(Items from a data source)
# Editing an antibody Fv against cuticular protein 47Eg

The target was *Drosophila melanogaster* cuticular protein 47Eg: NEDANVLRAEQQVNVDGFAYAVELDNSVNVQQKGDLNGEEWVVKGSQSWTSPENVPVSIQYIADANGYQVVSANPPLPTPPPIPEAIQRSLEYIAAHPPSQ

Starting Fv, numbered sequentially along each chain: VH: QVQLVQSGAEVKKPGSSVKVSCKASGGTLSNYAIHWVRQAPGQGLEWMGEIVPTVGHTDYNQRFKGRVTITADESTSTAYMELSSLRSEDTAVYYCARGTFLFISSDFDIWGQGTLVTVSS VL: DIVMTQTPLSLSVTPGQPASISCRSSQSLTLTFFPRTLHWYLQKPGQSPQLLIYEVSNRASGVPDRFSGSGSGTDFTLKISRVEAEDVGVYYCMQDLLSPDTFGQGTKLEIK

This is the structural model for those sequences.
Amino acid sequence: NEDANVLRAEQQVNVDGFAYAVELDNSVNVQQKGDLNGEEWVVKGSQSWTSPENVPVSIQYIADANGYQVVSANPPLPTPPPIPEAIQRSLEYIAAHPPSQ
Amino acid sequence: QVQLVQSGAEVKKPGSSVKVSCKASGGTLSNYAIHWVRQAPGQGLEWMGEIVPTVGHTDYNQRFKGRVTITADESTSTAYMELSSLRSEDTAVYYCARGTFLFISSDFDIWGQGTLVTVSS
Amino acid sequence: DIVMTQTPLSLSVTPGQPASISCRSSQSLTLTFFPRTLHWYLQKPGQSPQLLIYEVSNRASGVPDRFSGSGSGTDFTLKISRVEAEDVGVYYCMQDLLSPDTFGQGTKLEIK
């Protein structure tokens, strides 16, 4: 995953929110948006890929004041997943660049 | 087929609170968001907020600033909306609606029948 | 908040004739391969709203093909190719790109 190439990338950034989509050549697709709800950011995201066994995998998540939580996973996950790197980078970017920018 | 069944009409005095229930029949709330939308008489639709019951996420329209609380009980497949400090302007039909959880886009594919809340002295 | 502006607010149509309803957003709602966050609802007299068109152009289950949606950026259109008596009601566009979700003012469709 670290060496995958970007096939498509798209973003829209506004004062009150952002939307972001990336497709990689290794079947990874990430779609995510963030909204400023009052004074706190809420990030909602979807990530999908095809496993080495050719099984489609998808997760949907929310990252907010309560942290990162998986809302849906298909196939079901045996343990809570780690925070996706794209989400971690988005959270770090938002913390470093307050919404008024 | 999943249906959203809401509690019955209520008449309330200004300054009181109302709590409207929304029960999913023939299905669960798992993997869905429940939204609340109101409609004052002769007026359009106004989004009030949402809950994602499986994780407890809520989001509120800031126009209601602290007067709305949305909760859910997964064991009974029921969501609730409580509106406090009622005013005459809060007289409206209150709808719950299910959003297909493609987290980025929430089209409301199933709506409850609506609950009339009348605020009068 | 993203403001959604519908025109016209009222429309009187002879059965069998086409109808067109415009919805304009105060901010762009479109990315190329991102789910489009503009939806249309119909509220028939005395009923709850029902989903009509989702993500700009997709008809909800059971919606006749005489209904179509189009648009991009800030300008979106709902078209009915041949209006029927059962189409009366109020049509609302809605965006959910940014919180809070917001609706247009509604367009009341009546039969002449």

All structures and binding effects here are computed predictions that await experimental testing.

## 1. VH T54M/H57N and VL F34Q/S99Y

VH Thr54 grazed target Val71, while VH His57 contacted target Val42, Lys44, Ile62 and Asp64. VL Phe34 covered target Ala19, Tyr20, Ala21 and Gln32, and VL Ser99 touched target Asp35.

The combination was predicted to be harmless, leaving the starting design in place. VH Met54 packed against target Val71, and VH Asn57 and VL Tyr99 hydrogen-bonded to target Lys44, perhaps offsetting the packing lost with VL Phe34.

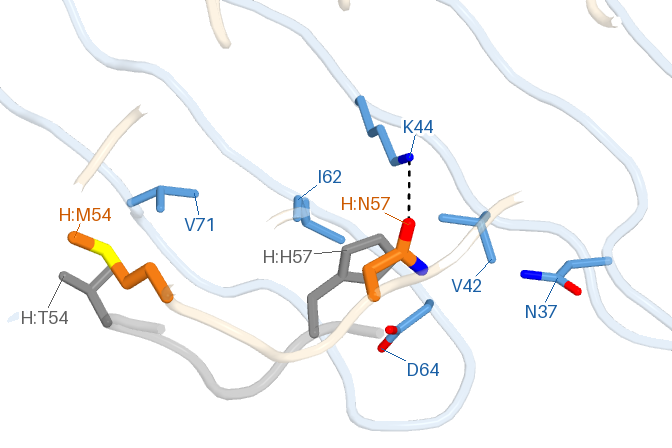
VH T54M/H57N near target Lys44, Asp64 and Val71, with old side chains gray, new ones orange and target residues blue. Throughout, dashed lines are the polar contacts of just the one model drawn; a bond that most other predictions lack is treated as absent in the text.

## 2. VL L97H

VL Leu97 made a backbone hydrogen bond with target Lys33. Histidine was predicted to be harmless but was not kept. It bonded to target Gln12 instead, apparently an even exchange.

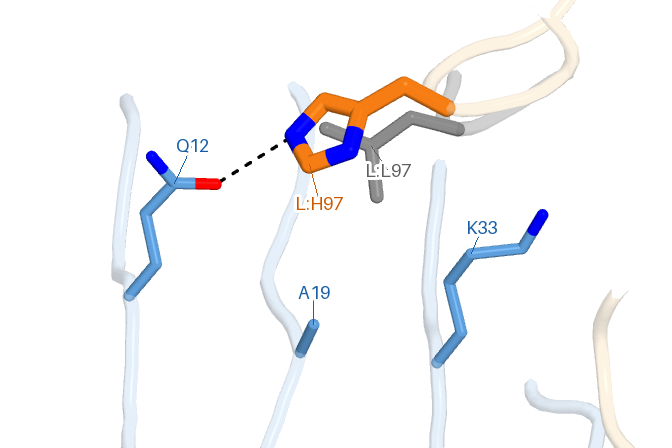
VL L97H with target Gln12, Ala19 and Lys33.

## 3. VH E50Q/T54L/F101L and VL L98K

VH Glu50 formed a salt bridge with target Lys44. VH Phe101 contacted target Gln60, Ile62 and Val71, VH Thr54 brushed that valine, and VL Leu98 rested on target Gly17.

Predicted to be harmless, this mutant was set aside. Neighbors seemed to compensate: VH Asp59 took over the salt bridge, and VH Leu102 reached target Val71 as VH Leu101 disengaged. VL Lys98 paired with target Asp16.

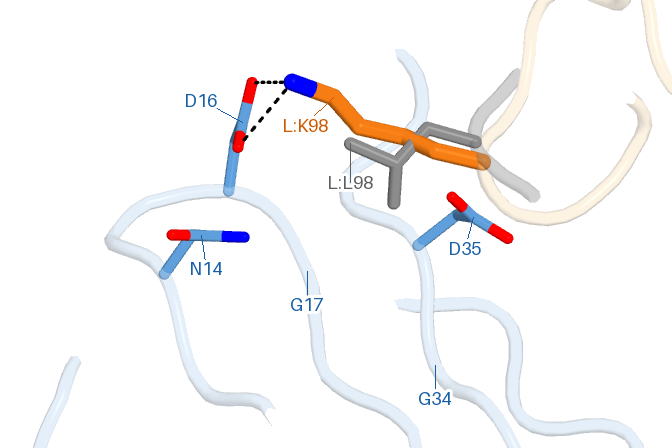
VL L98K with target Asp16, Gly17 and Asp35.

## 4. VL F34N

### TASK GOAL
If a line in the records above has the word "acid", copy it out.

### RESULT
Amino acid sequence: NEDANVLRAEQQVNVDGFAYAVELDNSVNVQQKGDLNGEEWVVKGSQSWTSPENVPVSIQYIADANGYQVVSANPPLPTPPPIPEAIQRSLEYIAAHPPSQ
Amino acid sequence: QVQLVQSGAEVKKPGSSVKVSCKASGGTLSNYAIHWVRQAPGQGLEWMGEIVPTVGHTDYNQRFKGRVTITADESTSTAYMELSSLRSEDTAVYYCARGTFLFISSDFDIWGQGTLVTVSS
Amino acid sequence: DIVMTQTPLSLSVTPGQPASISCRSSQSLTLTFFPRTLHWYLQKPGQSPQLLIYEVSNRASGVPDRFSGSGSGTDFTLKISRVEAEDVGVYYCMQDLLSPDTFGQGTKLEIK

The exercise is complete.